I stepped forward and made an equally low bow the spirit of the King.
“Majesty.” I began. “Allow me to present myself, I am a scholar from the north and I have come south to seek news of your Kingdom.”
“What business of yours is it what happens in my Kingdom?”
Out of the corner of my eye I could see Kerrass back off a bit. He drank deeply from a water flask before drinking another potion. The colour began to return to his face rapidly after that.
“No business.” I answered. “But that your Kingdom suffers under a curse of the blackest sort.” The old language leant itself to the more flowery turn of phrase. “And my companion and I have ventured here in an effort that we might free your Kingdom from said curse.”
“Mmm. You speak well for a man from that northern realm. A realm of barbarians and savages I have been told.”
“They might have been to your perspective Your Majesty. But, if I might make an observation. Your perspective is over a hundred years out of date. Also, I recall similar things being said of you and your neighbours around my Father's breakfast table.” I added a little smile.
Flattery. Kerrass once told me, is vital when talking to a ghost or spirit. Coddle them, because they are sensitive souls at heart and you do not want to make them angry for fear of your life.
I was pleased though. Even in death, the King had a sense of humour. He laughed at my little joke.
“Your humour does you credit young man.”
I bowed at the compliment.
“But why would a northern Lordling concern himself with the affairs of so southern a Kingdom. Your, and my, prejudices not withstanding?”
“No reason Your Majesty, but that my friend and companion asked it of me.”
“This Witcher that accompanies you.”
I could see no sneer on the King's features but I could hear it.
“As you say your Majesty. I would also suggest that I accompany him, rather than he accompany me.”
“Mmm. You could do better you know. A well spoken young man such as yourself.”
“Maybe your majesty. But this man has saved my life more times than I can count. He introduced me to the woman that I will probably marry and saved my family from scandal and disgrace that was not their fault. I owe him a significant part of what I am today and what he has helped me to become.”
I was very good. I managed to completely ignore the expression on Kerrass' face.
“That you speak so well of him elevates him in our eyes. Stand forward Witcher.”

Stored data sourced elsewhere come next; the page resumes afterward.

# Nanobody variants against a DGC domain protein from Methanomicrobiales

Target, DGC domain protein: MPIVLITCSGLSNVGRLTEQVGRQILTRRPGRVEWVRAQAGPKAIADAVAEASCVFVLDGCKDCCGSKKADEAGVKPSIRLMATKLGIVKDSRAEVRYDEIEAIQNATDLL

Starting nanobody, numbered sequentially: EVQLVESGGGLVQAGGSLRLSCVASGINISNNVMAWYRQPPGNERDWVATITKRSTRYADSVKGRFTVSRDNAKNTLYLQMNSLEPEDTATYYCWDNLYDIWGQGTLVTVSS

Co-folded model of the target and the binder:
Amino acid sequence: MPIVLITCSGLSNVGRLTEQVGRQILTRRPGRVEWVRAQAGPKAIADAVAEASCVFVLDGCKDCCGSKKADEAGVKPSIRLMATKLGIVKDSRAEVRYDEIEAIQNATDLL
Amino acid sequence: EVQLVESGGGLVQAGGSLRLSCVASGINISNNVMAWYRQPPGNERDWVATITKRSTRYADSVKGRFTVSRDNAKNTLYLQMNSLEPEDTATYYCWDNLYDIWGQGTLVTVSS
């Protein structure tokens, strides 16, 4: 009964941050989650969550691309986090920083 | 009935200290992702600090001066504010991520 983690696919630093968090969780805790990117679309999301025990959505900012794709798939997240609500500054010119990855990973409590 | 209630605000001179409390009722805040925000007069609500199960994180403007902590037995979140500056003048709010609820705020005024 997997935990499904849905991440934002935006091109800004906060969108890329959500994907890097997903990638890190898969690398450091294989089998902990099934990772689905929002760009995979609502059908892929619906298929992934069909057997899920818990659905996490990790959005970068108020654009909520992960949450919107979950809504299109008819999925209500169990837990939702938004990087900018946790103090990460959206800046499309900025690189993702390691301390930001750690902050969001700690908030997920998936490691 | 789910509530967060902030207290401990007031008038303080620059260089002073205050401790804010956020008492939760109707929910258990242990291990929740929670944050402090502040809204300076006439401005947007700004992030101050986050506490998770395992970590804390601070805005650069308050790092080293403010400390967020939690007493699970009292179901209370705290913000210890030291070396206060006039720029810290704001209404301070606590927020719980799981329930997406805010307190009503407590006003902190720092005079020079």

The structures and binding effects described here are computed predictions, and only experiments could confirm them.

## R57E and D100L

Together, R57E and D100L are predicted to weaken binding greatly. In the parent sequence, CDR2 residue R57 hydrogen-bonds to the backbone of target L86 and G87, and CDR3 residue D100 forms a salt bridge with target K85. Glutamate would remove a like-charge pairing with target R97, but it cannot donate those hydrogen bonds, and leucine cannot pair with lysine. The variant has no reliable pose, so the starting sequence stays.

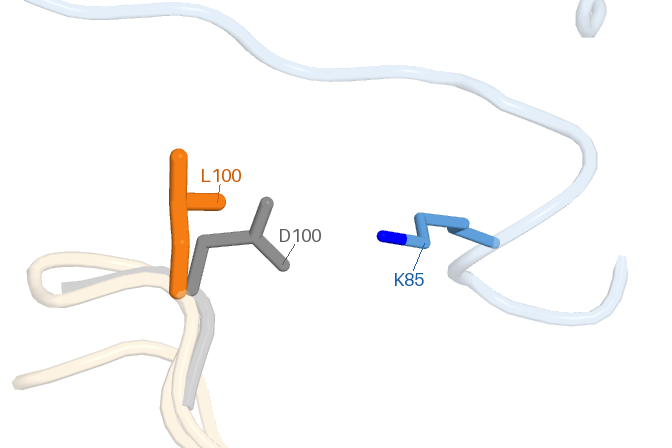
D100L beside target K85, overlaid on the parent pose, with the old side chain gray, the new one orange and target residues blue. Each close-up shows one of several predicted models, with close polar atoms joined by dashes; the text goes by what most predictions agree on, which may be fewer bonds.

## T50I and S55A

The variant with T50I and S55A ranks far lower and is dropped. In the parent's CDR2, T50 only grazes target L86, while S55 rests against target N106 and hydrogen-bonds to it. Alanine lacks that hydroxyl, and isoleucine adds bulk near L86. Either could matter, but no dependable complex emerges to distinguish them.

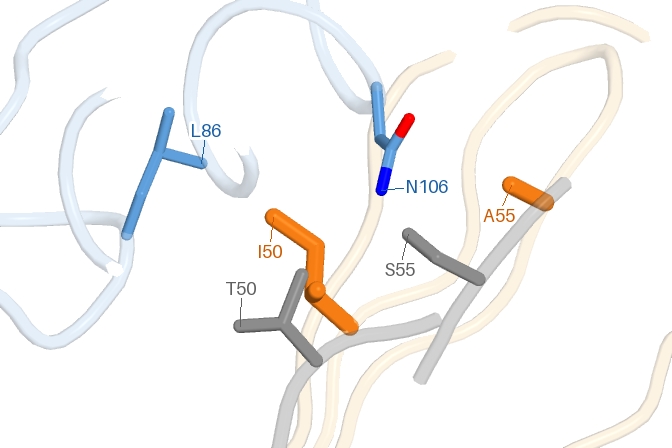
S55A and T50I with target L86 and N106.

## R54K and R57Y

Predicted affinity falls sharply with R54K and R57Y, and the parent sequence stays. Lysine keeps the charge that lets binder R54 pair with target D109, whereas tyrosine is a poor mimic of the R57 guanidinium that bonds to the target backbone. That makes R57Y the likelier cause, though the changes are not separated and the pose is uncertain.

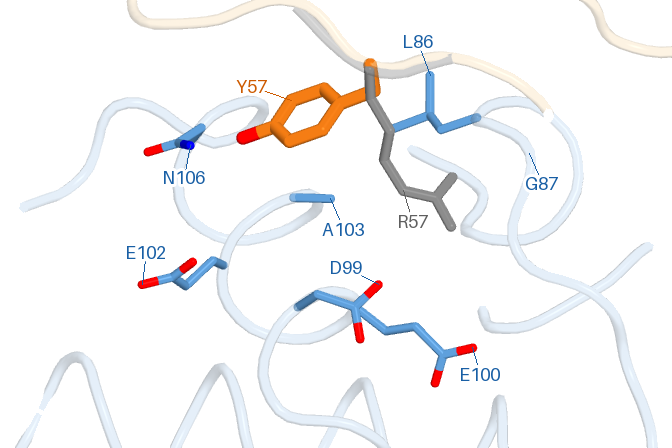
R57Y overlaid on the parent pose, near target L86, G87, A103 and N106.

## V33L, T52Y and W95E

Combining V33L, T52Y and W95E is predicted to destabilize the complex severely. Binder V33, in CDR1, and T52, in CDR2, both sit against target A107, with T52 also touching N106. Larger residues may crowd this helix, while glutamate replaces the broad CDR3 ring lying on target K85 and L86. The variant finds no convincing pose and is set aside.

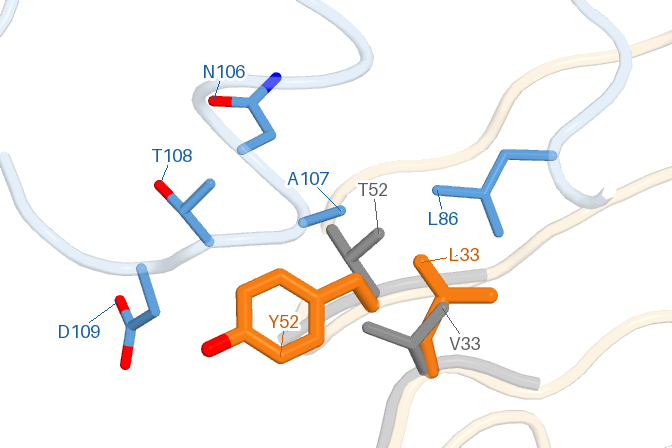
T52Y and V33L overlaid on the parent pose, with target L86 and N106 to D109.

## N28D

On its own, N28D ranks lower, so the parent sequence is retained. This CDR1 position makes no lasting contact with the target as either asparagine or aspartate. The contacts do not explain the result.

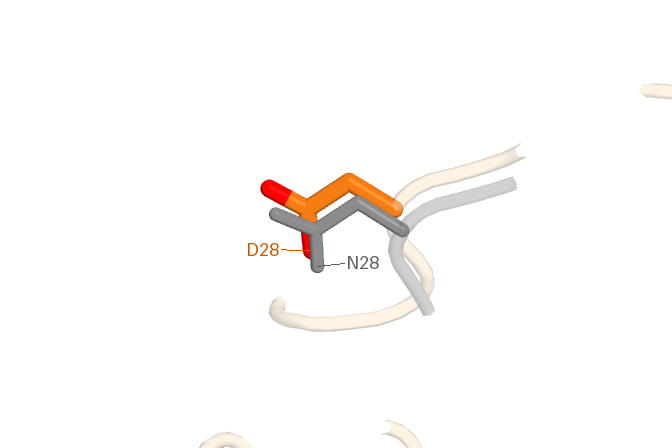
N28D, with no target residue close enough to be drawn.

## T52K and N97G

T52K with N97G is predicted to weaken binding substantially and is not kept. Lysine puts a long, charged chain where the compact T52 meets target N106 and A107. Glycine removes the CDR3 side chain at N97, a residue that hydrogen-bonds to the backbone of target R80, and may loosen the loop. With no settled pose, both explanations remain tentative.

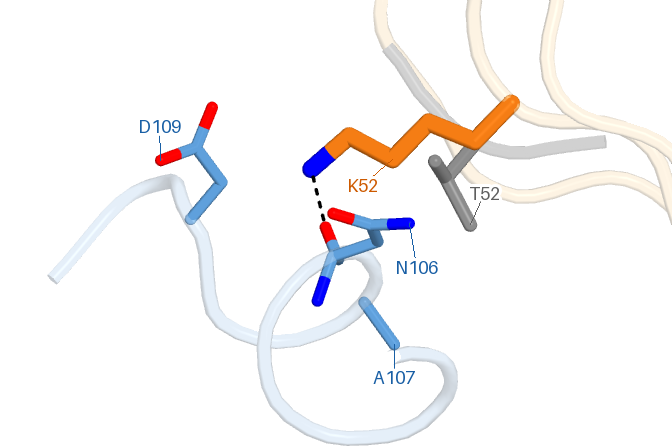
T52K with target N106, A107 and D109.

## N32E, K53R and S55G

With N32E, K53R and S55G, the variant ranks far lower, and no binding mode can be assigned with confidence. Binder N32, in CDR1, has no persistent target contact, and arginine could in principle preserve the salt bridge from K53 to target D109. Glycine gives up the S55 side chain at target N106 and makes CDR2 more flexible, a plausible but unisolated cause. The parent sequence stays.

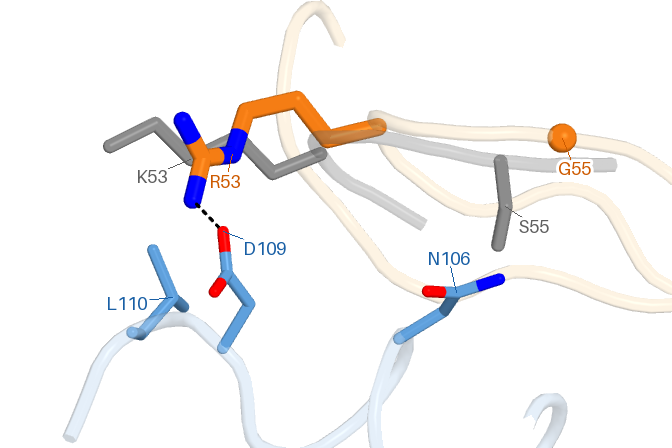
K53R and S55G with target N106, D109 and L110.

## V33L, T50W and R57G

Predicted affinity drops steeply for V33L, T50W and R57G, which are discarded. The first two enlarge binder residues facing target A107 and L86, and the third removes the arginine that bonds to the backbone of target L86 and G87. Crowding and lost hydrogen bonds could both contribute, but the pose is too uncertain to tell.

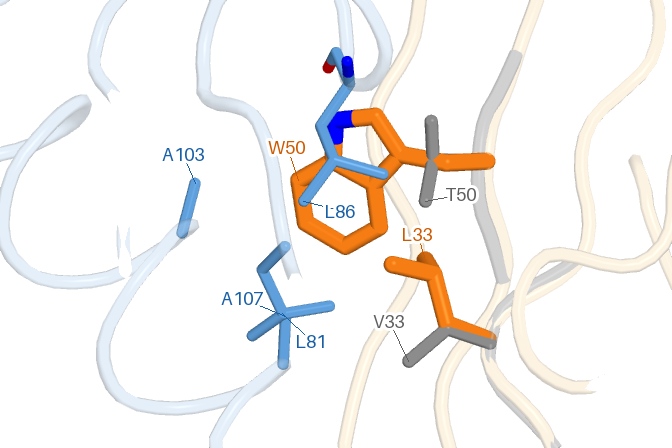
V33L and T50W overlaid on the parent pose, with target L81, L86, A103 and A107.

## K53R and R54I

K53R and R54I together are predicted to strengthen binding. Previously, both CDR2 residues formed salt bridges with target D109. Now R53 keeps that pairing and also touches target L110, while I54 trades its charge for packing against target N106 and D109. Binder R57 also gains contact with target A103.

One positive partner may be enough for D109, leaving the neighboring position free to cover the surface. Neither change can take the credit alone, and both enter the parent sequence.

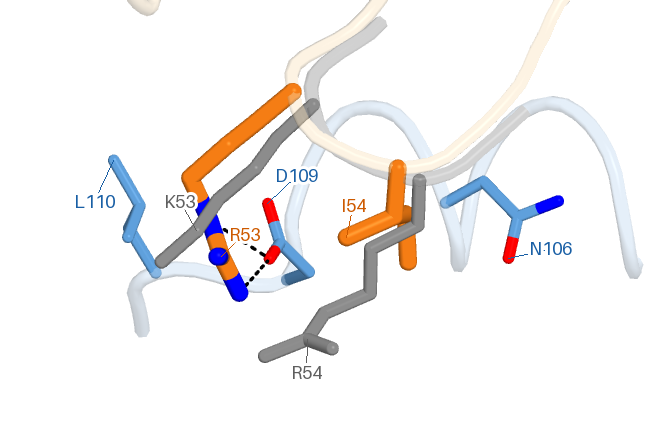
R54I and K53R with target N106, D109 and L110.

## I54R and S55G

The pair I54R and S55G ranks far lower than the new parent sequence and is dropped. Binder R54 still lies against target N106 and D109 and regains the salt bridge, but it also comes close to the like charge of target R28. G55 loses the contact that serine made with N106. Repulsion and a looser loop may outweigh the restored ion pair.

Kerrass did so with another bow.
“You are also a northerner I see.” The King intoned. “Two northern men. One noble of blood and the other of character. What brings you to our court?”
I took a deep breath. This was the part where it started to get really dangerous. “Your majesty cannot have failed to notice that your court seems to have fallen on some hard times of late.”
“My house is not what it was to be sure.”
“We would lift the curse Your Majesty. Your Kingdom has been gone from the world for too long.”
“You speak well young man but I think that you are missing something out. You are not from my part of the world. Why concern yourself with us.”
I took another breath.
“Your daughter Majesty.”
The King seemed to smile a little.
“My daughter? I would not see her married to some northern lord of whom I have not heard before this day.”
“As I say Your Majesty. My word is all but given to another. I speak not of myself...”
“She will not marry a Witcher.” A certain green tinge began to creep into the light.
“Again Your majesty, that is not the manner of things. My companion is here in service to her. Yes he may love her but may not a man love a woman above his station and show his devotion in other ways. I cannot speak for the southern Kingdoms but the North is replete with poems and sagas of such courtly loves, driving and inspiring men to acts that would have been beyond them otherwise.”
I was relieved to see the greenish tinge withdraw from the light. Back to it's pale blue colour.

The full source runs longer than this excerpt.